今年のお正月は、天気が良く、また、神戸は暖かくて、まことに、結構でした。初詣の人出は、例年より多かったように見えましたが、景気が、良くなっているのでしょうか?僕は、本を読んで、ウクレレを弾いて(J−POPの楽譜をアマゾンで買って、練習中)、テレビを見て(特に、箱根駅伝はドラマですね。)、散歩をして、ゆっくりと、のったりと、過ごすことができました。皆様は、いかがでしたでしょうか?

 村上春樹の短編小説が、文藝春秋に掲載され始めました。12月号に特別寄稿と書いてあったので、1回限りか?と思っていたら、新年特別号に第二編が掲載されました。いつまで続くか解りませんが・・・。そもそも、全体のプランが明らかにされていないのは、行き当たりバッタリなのでしょうか?新年特別号のタイトルを見て、「女のいない男たち 2」となっていたので、僕が、勝手に、「女のいない男たち 短編シリーズ」とタイトルをつけました。

「ドライブ・マイ・カー」(12月号)


 家福(かふく)は性格派の俳優。
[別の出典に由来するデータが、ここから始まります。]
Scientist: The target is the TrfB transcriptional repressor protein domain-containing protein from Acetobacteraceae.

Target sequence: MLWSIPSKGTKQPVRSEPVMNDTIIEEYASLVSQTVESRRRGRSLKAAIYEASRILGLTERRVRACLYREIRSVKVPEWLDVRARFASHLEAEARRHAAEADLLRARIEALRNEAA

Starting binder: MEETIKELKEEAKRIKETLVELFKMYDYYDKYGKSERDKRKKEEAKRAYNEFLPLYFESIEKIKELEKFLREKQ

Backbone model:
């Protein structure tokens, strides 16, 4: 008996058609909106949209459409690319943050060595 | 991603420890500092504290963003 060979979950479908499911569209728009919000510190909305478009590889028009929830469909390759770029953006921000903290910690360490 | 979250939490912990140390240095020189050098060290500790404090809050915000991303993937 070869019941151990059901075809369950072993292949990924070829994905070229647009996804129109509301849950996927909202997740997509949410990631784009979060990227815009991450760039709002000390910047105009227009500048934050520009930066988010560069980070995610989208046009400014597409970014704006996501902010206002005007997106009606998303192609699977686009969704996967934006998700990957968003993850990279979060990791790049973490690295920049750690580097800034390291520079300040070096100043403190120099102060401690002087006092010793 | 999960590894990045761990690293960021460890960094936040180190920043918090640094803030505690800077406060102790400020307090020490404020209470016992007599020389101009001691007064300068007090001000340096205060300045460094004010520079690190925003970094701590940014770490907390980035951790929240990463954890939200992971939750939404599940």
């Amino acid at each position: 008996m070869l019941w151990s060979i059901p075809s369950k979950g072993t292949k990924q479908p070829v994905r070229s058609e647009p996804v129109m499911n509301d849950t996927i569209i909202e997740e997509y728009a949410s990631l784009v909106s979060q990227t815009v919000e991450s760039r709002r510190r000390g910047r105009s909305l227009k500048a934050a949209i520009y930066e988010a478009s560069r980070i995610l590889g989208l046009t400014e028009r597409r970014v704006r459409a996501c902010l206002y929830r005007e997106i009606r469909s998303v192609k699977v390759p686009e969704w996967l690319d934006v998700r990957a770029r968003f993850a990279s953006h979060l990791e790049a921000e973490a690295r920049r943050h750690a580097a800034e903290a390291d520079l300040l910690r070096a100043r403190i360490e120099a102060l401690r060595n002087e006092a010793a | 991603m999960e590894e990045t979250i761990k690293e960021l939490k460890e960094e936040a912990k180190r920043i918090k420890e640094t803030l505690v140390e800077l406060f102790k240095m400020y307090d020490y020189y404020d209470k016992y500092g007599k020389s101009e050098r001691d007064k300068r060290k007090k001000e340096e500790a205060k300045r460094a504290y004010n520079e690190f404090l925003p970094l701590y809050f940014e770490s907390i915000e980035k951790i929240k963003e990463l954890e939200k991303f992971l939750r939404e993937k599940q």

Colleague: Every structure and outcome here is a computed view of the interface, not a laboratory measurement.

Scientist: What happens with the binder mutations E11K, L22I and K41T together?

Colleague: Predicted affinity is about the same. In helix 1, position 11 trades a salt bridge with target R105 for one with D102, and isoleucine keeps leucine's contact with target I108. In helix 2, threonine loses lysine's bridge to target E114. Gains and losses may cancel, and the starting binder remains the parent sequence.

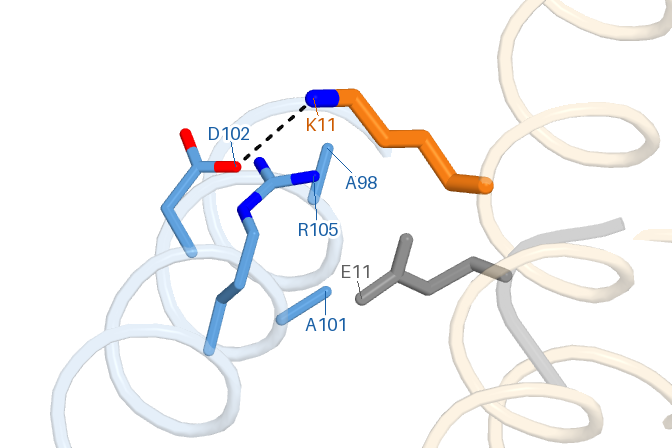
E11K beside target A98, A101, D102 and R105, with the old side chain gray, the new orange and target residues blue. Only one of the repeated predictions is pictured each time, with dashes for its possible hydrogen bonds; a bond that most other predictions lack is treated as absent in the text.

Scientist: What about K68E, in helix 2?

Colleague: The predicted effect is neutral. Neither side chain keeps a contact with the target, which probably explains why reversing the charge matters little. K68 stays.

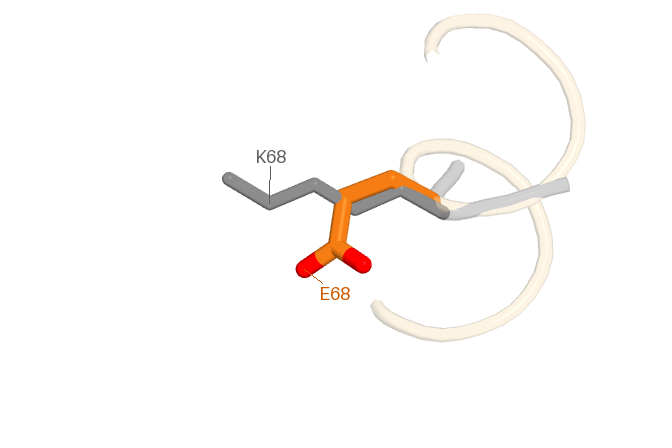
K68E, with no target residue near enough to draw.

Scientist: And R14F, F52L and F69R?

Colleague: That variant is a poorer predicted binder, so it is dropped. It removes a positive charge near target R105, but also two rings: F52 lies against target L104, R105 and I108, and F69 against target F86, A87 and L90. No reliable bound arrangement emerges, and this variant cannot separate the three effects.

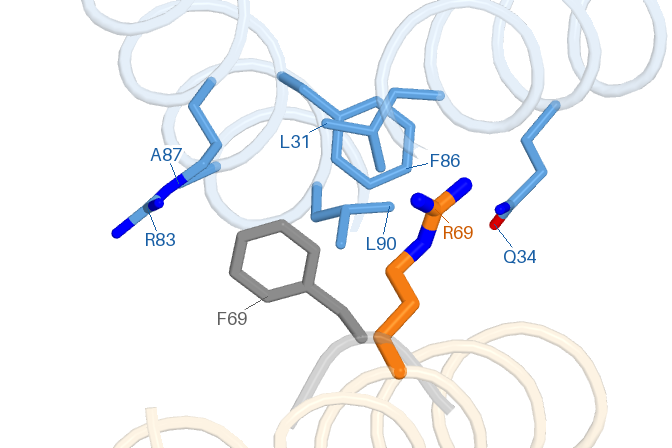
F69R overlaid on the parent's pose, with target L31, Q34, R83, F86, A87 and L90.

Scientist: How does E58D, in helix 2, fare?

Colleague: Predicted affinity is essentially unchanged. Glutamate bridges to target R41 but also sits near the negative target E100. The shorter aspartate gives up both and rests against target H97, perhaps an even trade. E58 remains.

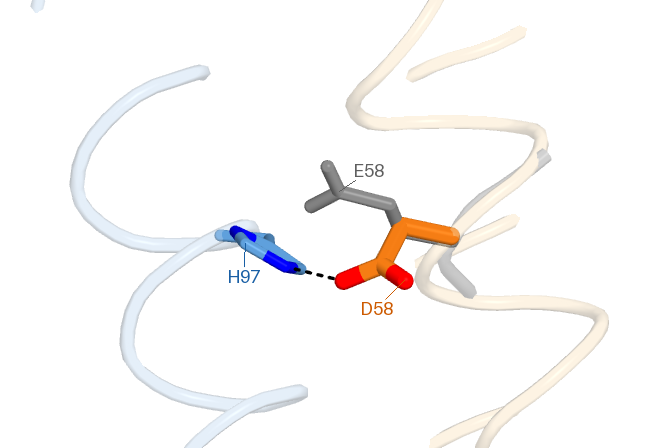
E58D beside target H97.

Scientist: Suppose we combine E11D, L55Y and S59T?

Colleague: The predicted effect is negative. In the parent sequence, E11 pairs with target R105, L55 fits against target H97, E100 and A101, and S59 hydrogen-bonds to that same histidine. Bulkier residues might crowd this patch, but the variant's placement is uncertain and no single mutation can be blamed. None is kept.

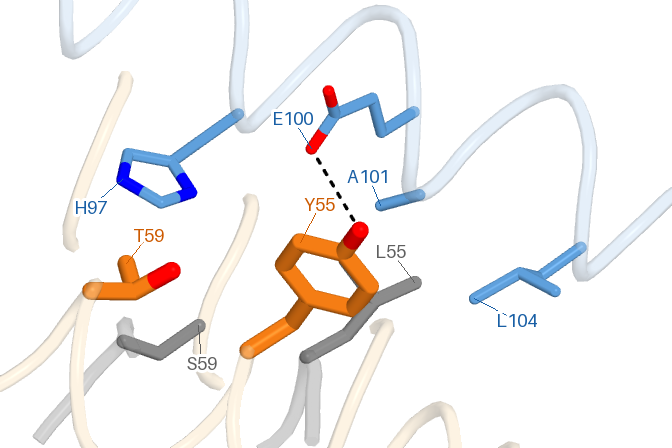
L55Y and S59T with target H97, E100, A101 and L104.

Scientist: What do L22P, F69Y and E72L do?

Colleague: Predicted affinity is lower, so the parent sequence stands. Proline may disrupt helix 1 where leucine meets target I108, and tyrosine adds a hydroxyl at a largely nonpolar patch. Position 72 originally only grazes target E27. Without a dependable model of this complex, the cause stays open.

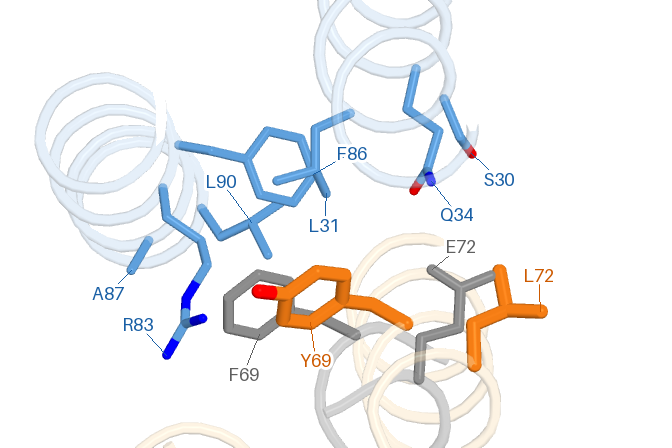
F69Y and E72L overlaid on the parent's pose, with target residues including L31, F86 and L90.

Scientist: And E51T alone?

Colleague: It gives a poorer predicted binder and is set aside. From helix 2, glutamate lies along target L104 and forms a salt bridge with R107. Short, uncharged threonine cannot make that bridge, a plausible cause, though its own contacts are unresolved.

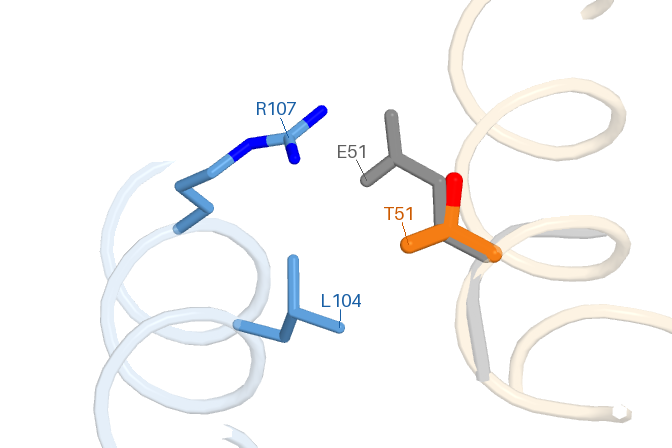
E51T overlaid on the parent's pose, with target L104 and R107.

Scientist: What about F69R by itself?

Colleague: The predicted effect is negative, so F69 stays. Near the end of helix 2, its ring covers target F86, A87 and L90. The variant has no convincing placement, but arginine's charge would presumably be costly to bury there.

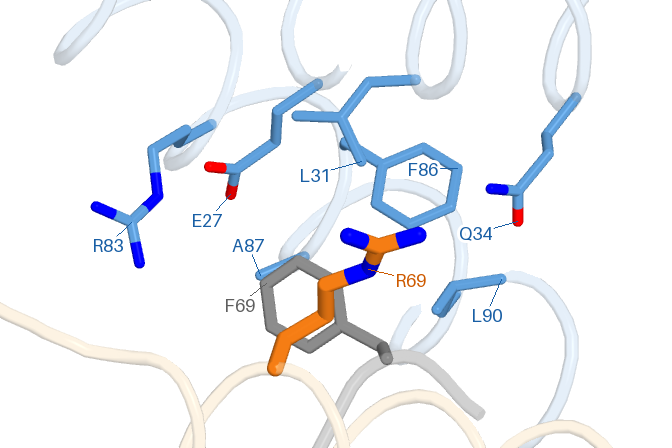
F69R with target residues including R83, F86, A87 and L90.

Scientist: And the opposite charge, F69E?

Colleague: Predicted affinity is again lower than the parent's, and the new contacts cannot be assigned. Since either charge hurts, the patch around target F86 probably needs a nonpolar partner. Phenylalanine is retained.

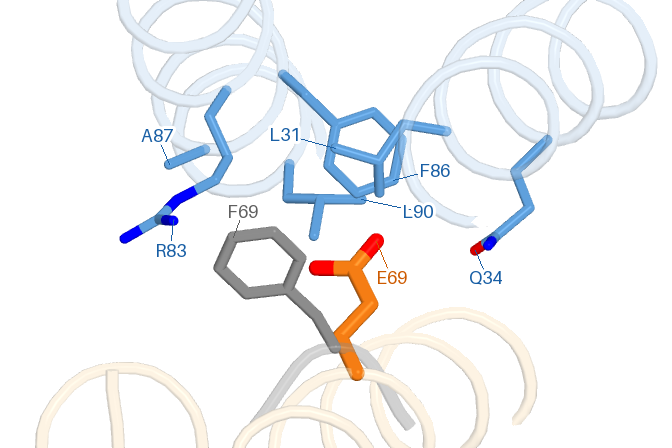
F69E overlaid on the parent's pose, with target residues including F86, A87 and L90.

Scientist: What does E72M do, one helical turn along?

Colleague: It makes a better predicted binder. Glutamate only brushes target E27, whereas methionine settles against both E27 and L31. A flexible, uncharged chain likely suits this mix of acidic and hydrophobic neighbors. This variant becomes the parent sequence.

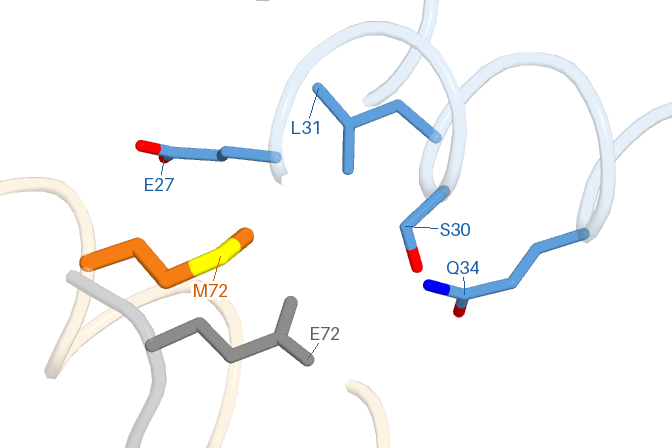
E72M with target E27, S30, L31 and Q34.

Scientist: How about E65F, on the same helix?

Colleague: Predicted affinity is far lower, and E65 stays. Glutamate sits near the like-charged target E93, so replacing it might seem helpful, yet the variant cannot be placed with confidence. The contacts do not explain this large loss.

美人女優の妻と結婚するが、妻は、病気で退会した。あるとき、眼を患って車(サーブ900コンバーテイブル)の運転ができなくなった家福は、親しい修理工場の経営者の紹介で若い女の運転手を雇います。彼女のドライブテクニックは、折り紙付き、寡黙で、軽やかに、こまめにギアチェンジをします。
 車に乗っているとき、人は、普段以上に、おしゃべりを楽しむようになります。日頃、口をきかない男親と娘も、そうなるようです。何故かというと、顔、眼をみながら話す必要がないからです。まっすぐ前を向いて、お互いの話にうなずき、自分の話したいことを、とりとめもなく話す。カウンセリングには、恰好のシチュエーションなのです。
 そんなシチュエーションのなかで、家福は、亡くなった妻の浮気の相手の話をします。彼は、妻が浮気をしたその理由が知りたかった。そのために、おなじ俳優仲間の妻の浮気相手に、共通の話題である妻の話をするために、近づきました。
 

「イエスタデイ」(新年特別号)


 昨年、30日にお墓参りに帰省。その新幹線の中で、読み切りました。短編小説なので、「あっ」というまですね。新神戸から福山ぐらいで読了。
 谷村(「僕」)は、二十歳の大学生。彼のバイト先の奇妙な友人、木樽(きたる)の話です。木樽は、田園調布の出身、でも、こてこての関西弁で話をします。一方、僕は、神戸の出身ですが、標準語を話します。なぜ、木樽が東京出身にもかかわらず、こてこての関西弁を話すのか?この奇妙な友人は、彼の幼馴染の彼女を僕に紹介します。なぜ。木樽が、自分の彼女を僕に紹介するのか?
 そして、木樽は、ビートルズの「イエスタデイ」を彼自身が訳して歌います。その歌詞には、どういう意味があるのか?僕には、奇妙な友人ですが、16年後に、木樽に紹介された彼女と再会して、木樽の「ほんと」を垣間見ることとなります。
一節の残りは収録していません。